====== Data extract ======
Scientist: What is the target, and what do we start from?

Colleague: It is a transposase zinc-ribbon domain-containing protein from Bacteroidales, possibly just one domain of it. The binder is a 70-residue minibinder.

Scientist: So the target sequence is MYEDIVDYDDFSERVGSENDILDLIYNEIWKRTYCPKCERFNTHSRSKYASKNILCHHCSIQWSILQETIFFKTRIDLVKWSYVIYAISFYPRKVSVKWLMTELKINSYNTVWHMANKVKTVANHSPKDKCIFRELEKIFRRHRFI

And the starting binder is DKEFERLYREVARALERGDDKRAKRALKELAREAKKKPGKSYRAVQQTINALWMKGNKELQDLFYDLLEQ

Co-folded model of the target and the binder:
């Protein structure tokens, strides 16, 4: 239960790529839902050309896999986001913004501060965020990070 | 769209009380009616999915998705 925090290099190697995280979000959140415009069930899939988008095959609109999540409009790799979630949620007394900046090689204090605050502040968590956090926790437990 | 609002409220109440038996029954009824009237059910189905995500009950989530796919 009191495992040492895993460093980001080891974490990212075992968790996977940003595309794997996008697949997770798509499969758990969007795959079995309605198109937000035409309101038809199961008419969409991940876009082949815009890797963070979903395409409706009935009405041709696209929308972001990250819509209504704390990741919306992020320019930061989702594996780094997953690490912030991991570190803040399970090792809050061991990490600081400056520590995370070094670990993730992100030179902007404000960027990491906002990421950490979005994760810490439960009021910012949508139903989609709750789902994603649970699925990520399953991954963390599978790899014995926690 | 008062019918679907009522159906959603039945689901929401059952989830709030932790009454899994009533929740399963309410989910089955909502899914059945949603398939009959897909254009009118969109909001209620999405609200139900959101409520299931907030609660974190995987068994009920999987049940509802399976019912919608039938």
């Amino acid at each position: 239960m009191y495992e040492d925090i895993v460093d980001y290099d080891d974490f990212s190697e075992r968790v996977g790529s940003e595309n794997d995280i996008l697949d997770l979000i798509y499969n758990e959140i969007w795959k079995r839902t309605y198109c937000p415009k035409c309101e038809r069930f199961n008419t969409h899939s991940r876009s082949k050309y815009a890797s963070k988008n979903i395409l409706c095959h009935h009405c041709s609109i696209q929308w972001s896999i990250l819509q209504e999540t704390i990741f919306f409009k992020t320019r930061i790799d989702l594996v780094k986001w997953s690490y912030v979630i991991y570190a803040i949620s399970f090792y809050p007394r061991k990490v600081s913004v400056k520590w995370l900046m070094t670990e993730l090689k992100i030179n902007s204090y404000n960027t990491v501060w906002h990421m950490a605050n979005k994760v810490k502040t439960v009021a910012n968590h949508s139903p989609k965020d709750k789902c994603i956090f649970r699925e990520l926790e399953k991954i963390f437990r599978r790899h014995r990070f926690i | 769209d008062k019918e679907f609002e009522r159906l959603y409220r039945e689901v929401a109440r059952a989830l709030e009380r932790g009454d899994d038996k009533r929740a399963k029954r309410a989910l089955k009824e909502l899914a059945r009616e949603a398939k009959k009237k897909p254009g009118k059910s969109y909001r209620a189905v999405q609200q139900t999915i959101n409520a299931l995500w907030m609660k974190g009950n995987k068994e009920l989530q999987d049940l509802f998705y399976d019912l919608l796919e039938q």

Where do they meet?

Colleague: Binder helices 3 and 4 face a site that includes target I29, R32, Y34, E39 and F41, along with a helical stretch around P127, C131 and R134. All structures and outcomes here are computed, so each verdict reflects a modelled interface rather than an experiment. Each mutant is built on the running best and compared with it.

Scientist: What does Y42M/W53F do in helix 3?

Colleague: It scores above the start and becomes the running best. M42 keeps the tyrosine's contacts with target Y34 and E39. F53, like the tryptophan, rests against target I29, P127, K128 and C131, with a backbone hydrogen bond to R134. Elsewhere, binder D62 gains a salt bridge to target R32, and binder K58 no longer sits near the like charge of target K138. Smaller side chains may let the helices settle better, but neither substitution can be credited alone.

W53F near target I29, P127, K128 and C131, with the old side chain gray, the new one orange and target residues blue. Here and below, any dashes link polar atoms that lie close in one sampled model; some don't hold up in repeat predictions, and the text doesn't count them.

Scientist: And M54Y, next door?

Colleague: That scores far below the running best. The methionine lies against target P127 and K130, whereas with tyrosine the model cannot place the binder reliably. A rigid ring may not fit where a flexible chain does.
======
- **The task**
Where does the string "scores" occur in the material? Copy every line where it does.

- **Answer below**
Colleague: It scores above the start and becomes the running best. M42 keeps the tyrosine's contacts with target Y34 and E39. F53, like the tryptophan, rests against target I29, P127, K128 and C131, with a backbone hydrogen bond to R134. Elsewhere, binder D62 gains a salt bridge to target R32, and binder K58 no longer sits near the like charge of target K138. Smaller side chains may let the helices settle better, but neither substitution can be credited alone.
Colleague: That scores far below the running best. The methionine lies against target P127 and K130, whereas with tyrosine the model cannot place the binder reliably. A rigid ring may not fit where a flexible chain does.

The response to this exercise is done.